Security & Compliance
Security posture, audit logging, secret non-leakage, and PDPA-aligned tenant isolation.
Security and PDPA compliance are foundational to the Smart Document Assistant, not afterthoughts. This page summarizes the posture; the role guides show how it plays out day to day.
Tenant isolation (Principle II)
- Site is the hard boundary. All data — users, departments, documents, conversations — is scoped by
site_idand enforced server-side. A user never receives content or citations from outside their site. - Departments are access groups (ABAC). On top of roles, retrieval is filtered to the departments a user belongs to; a user cannot retrieve documents from departments they're not in.
- Platform operators are separated from tenant data. Super Admins govern the platform but have an empty department scope and no branding/department/document permissions — they cannot view or retrieve any tenant's documents, and are excluded from department member lists (why).
Authentication & access control
- Authentication is handled by a managed identity platform (per-site identity tenants); the web app verifies sessions server-side.
- Role-based access control (Super/Site/Dept Admin, User) is enforced on the backend and, for retrieval, at query time — see the permission matrix. Least privilege is the default.
Grounded, non-fabricated answers (Principle I)
Answers are generated only from retrieved, in-scope source documents and always carry citations (document + location). The assistant will state when it cannot find an answer rather than fabricate one — accuracy is a first-class, measured requirement.
Secret protection & non-leakage (Principle III)
- No secrets in responses or logs. Sensitive links and credentials are never returned to administrators or written to logs/audit in plaintext.
- Onboarding links are out-of-band and single-use. The welcome email's password-setup link is generated out of band and used only for that email — it is never shown in the console/API, logged, or stored in the audit trail.
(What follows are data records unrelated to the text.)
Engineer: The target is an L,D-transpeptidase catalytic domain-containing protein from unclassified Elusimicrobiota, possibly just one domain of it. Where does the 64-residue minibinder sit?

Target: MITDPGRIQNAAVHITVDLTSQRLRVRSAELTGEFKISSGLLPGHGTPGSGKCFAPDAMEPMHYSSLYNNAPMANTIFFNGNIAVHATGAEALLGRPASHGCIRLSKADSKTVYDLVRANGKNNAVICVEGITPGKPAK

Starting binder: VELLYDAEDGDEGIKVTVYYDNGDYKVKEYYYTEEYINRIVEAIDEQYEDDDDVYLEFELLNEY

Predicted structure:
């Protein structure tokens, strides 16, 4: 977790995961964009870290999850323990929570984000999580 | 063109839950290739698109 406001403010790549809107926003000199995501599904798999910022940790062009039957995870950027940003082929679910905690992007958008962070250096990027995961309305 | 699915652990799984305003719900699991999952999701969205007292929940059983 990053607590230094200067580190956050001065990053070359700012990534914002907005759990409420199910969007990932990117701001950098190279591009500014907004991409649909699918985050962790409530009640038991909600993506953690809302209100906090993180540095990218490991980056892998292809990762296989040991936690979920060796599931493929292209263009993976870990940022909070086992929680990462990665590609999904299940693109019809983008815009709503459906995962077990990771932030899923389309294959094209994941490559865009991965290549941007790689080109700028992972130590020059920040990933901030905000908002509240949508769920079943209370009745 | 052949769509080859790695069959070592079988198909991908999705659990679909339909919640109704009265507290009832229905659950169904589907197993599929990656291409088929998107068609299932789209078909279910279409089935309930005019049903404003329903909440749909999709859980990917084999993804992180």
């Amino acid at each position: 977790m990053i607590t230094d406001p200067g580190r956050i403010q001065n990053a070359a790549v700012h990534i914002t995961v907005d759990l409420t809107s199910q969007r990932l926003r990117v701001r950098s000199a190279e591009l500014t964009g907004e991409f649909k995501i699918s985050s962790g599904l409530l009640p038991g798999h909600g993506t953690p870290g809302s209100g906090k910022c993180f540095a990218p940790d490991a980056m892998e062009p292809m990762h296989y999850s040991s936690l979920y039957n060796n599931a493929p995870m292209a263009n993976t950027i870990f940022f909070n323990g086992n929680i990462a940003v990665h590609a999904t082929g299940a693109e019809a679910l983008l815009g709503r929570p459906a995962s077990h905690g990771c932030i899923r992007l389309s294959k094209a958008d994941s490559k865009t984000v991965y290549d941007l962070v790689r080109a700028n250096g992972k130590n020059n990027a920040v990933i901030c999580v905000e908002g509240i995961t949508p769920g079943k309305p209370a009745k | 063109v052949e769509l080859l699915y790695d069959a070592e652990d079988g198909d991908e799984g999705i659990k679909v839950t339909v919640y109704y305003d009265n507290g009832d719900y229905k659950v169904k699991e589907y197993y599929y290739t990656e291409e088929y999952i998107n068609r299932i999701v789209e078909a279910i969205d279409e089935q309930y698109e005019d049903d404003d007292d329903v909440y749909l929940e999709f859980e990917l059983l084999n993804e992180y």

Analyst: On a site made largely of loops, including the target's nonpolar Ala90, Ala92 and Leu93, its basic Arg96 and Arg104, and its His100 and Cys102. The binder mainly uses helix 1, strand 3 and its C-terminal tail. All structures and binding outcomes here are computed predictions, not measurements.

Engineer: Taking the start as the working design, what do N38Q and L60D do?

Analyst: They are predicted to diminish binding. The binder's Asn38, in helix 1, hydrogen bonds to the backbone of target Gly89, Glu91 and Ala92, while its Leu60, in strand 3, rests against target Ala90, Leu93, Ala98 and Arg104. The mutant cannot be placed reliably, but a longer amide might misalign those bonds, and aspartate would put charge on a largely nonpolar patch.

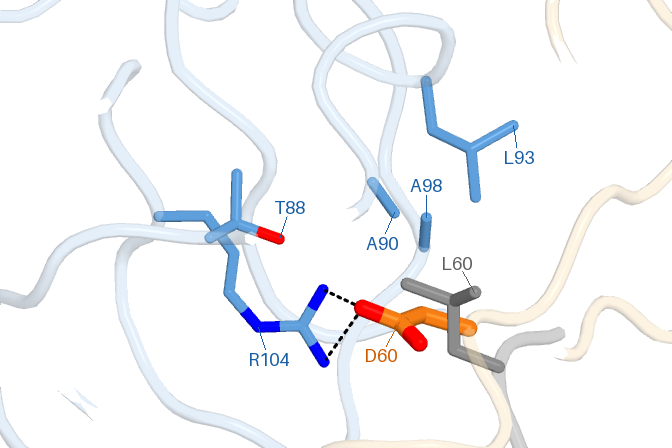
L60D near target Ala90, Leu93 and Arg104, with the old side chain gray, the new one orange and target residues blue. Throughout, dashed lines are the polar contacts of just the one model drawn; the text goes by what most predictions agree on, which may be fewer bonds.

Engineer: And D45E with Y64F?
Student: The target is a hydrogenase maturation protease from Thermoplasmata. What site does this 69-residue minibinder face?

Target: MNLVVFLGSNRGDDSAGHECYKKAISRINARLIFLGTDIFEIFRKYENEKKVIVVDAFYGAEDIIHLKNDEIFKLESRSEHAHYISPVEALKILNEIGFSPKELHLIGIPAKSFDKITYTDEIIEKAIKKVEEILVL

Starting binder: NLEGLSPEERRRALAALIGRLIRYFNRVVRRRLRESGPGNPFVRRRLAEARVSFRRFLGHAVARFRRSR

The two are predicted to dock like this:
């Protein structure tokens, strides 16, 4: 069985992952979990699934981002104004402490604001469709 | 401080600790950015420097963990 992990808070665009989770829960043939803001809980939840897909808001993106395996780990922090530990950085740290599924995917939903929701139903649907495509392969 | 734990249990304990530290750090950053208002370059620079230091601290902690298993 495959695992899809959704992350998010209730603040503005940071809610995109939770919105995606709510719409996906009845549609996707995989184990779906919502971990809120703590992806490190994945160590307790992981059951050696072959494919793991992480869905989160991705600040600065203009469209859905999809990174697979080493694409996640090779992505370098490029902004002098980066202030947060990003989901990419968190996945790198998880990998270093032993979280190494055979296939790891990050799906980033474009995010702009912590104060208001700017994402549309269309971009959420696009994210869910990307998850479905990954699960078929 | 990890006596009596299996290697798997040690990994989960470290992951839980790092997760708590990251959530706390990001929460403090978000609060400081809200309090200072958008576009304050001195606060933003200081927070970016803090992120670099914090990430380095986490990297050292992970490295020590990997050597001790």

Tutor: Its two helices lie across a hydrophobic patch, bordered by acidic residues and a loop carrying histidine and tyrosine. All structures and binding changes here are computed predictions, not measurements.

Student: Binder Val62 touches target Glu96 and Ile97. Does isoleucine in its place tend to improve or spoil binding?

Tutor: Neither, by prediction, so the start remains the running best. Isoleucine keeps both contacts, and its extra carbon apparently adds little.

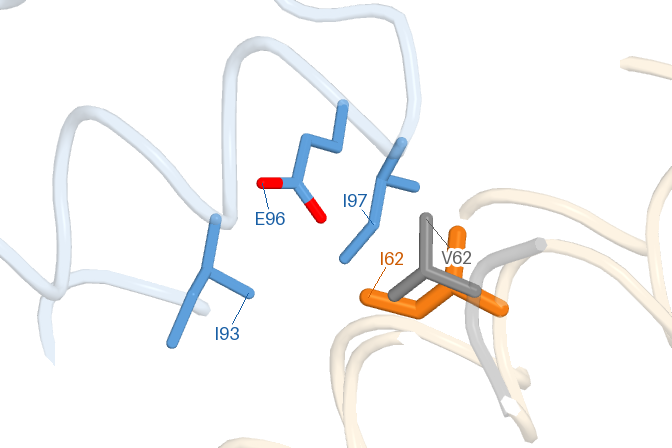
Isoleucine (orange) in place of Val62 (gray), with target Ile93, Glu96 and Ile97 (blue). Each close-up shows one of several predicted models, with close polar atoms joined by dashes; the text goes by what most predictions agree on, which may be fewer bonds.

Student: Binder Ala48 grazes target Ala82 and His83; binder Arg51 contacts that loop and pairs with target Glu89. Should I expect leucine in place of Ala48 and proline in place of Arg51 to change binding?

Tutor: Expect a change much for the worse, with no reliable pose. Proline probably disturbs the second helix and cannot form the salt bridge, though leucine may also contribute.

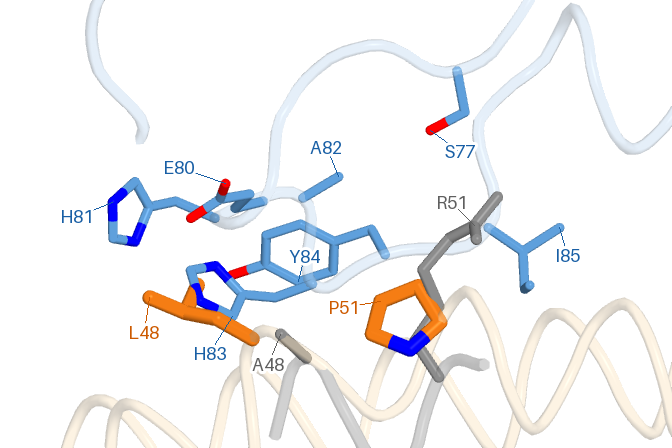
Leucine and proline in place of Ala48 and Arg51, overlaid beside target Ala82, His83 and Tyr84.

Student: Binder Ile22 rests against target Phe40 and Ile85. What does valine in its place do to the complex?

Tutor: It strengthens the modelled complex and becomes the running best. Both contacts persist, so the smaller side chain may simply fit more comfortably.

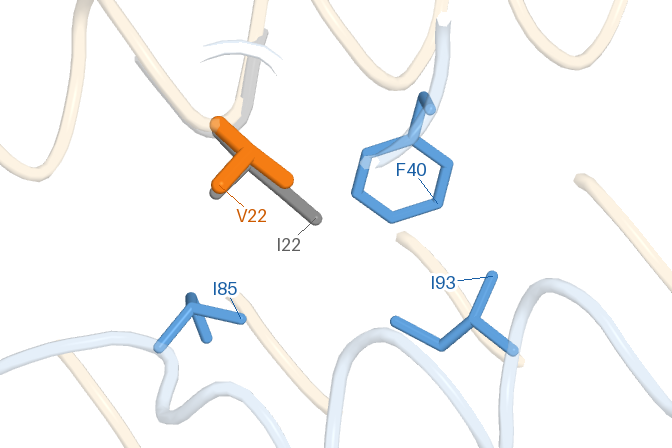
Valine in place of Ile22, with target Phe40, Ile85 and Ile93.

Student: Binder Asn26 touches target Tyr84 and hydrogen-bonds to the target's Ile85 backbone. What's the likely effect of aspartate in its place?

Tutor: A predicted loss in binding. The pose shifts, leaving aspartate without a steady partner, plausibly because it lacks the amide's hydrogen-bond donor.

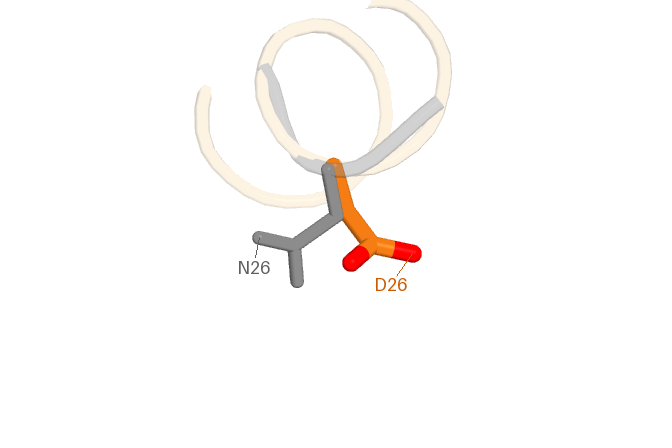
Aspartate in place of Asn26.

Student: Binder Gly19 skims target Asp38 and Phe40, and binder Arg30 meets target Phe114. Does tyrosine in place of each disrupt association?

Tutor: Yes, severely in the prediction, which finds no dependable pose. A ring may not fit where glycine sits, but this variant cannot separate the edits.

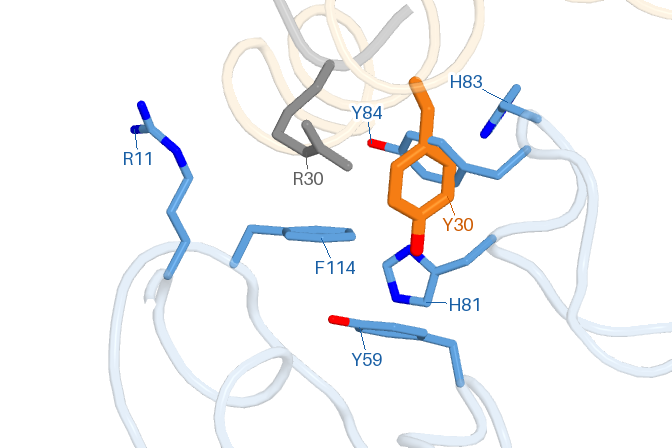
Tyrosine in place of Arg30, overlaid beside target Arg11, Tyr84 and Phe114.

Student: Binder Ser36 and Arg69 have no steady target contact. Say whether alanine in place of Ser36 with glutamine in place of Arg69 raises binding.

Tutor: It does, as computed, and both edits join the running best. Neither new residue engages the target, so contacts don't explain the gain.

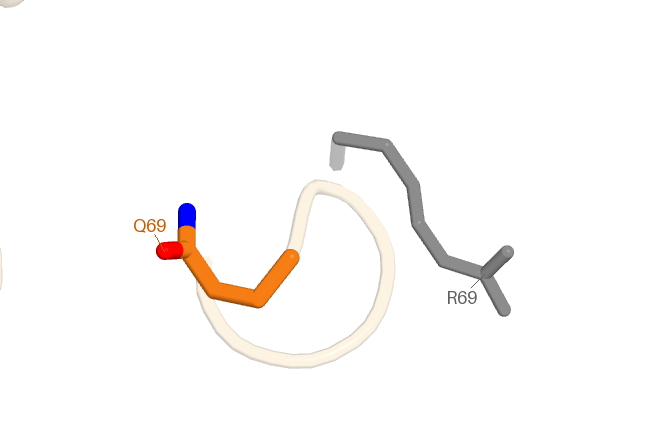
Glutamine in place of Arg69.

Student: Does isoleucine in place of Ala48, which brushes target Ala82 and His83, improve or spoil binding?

If a user doesn't receive it, an admin re-sends via the standard password reset (no link is ever exposed to the admin).
- Secrets live in a managed secret store — never in source, logs, or client bundles.
Audit logging (Principle III)
- Administrative and data-access actions are recorded as content-free audit events (event type, site, user, timestamp — never document contents or secrets).
- The audit trail is tamper-evident: events are appended to a hash chain, so any modification or gap is detectable.
- Onboarding dispatch, provisioning, branding changes, membership changes, role assignments, and break-glass actions are all audited.
PDPA by design
- Data minimization & redaction — PII/PHI is kept out of logs and caches.
- Explicit, deliberate handling — e.g., document uploads require an explicit department selection (no default) so files can't be misfiled into the wrong access group.
- Data residency — processing respects region pinning.
- Full auditability — the trail above supports compliance review.
Accessibility
The interface targets WCAG 2.1 AA — including validated color-contrast for white-label brand colors, keyboard-operable controls (e.g., the collapsed-sidebar expand control is reachable by keyboard, not just hover), and reduced-motion support.